I can relate as well. Sometimes it is overwhelming but it will get better. Here are a few things that might help:
1. Ask your coach for specific exercises to help you get it right. For example, my lower leg wasn't very solid because my leg position was poor so my coach had me trot a few circles standing than has me ride where I post for 4 beats and rise for 5 beats until I find the perfect center of balance. Same with hands. I rode with my reins backwards for 2 lessons and they holding my crop in my thumbs for 2 more to learn the correct hand position.
2. If you are not sure, ask your coach to stop and let you feel it on the ground. Knowing how much to give, or how much rein pressure or leg pressure or leg position you should feel is difficult when on the move.
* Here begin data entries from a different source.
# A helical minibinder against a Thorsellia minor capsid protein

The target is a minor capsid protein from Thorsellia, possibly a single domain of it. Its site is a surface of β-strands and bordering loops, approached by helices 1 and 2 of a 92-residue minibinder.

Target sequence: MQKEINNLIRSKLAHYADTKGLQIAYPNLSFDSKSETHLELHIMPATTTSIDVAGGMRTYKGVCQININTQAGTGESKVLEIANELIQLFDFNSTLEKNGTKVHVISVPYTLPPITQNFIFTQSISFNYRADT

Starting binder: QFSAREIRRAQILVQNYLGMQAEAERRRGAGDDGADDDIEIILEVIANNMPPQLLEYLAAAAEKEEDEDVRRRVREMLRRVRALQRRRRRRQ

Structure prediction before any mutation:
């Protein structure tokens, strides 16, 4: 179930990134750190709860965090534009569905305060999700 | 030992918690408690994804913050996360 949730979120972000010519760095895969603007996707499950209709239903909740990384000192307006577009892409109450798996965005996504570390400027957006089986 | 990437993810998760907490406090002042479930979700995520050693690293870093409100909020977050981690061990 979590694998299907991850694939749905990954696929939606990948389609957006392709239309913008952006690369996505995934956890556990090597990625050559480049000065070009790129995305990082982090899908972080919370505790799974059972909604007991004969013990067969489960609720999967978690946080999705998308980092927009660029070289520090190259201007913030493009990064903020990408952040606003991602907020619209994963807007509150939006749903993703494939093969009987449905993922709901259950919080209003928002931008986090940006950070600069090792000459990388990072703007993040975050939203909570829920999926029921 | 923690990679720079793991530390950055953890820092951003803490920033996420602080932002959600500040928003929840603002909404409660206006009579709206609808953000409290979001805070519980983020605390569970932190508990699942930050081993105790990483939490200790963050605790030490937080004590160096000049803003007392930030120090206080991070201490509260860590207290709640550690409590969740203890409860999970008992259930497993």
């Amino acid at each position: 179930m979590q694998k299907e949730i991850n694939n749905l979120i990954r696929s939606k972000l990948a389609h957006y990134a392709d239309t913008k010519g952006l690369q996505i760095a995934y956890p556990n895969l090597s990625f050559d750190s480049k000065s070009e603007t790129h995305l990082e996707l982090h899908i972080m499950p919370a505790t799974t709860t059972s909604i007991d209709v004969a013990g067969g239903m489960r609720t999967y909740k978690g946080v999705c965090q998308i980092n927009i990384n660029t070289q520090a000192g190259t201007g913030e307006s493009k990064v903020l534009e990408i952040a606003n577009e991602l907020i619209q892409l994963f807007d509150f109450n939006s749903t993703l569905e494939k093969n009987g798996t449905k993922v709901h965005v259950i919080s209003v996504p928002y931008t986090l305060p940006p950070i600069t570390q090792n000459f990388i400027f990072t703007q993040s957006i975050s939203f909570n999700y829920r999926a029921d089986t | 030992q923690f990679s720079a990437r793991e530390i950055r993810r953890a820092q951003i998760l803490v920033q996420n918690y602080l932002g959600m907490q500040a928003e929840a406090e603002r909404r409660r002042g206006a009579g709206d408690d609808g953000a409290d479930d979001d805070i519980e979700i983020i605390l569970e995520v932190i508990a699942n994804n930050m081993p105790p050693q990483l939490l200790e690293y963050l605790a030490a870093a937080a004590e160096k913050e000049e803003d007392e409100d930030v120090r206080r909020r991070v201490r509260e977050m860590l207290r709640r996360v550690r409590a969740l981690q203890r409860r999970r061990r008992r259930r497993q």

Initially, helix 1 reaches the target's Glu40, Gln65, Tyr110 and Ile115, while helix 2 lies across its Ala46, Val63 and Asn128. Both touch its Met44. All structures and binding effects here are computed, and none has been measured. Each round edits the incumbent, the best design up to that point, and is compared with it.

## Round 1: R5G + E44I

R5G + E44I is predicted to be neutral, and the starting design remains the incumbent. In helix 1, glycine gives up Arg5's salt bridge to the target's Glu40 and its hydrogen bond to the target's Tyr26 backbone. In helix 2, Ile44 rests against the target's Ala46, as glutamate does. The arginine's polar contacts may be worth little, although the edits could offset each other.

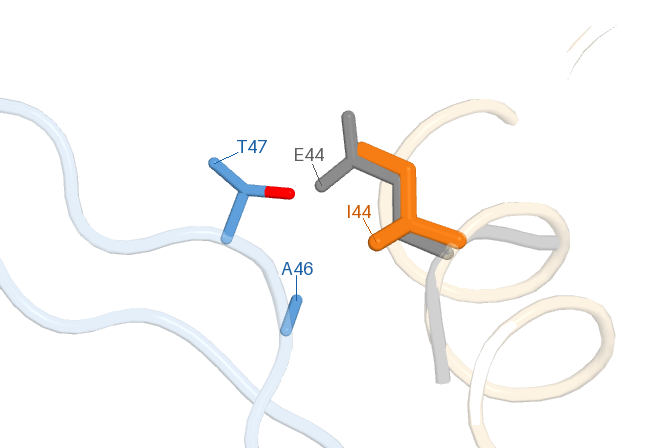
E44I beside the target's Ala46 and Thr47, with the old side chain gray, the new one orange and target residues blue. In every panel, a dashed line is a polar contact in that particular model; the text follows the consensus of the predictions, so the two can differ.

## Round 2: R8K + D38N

A few seconds to feel it while stilo does wonders.
3. If you don't know what your coach means, ask again and again until you do. Some days I feel like a total idiot in lessons because I am always asking for clarification, but I know I want to learn and I am paying the coach to help me learn. I am not there to guess my way into doing it right. If I ask more than once, the coach knows I didn't understand and usually finds another way to help me.
4. Ask for "homework" after every lesson. Your coach should be able to give you exercises to do either in the saddle or on the ground to help reenforce the muscle memory and build the muscles you need.
5. Do your homework to the point that you can go back to your next lesson and feel like you have improved since the last one. Don't try to fix everything, but choose the most important thing at the time and focus on that one thing until you get it. Maybe that means working on keeping your one hand closed, or your elbows more relaxed, or suppling with the inside hand.
I've had a few dressage coaches and many focus more on what the horse is doing than on what the rider is doing, The one I have now focuses on me, the rider. I have learned that given the correct cues, etc, my horse is much more capable than I ever thought. When I come together, we come together.
Know that it will take work and practice of what seem like some minute details, but every one of those details improves your ride.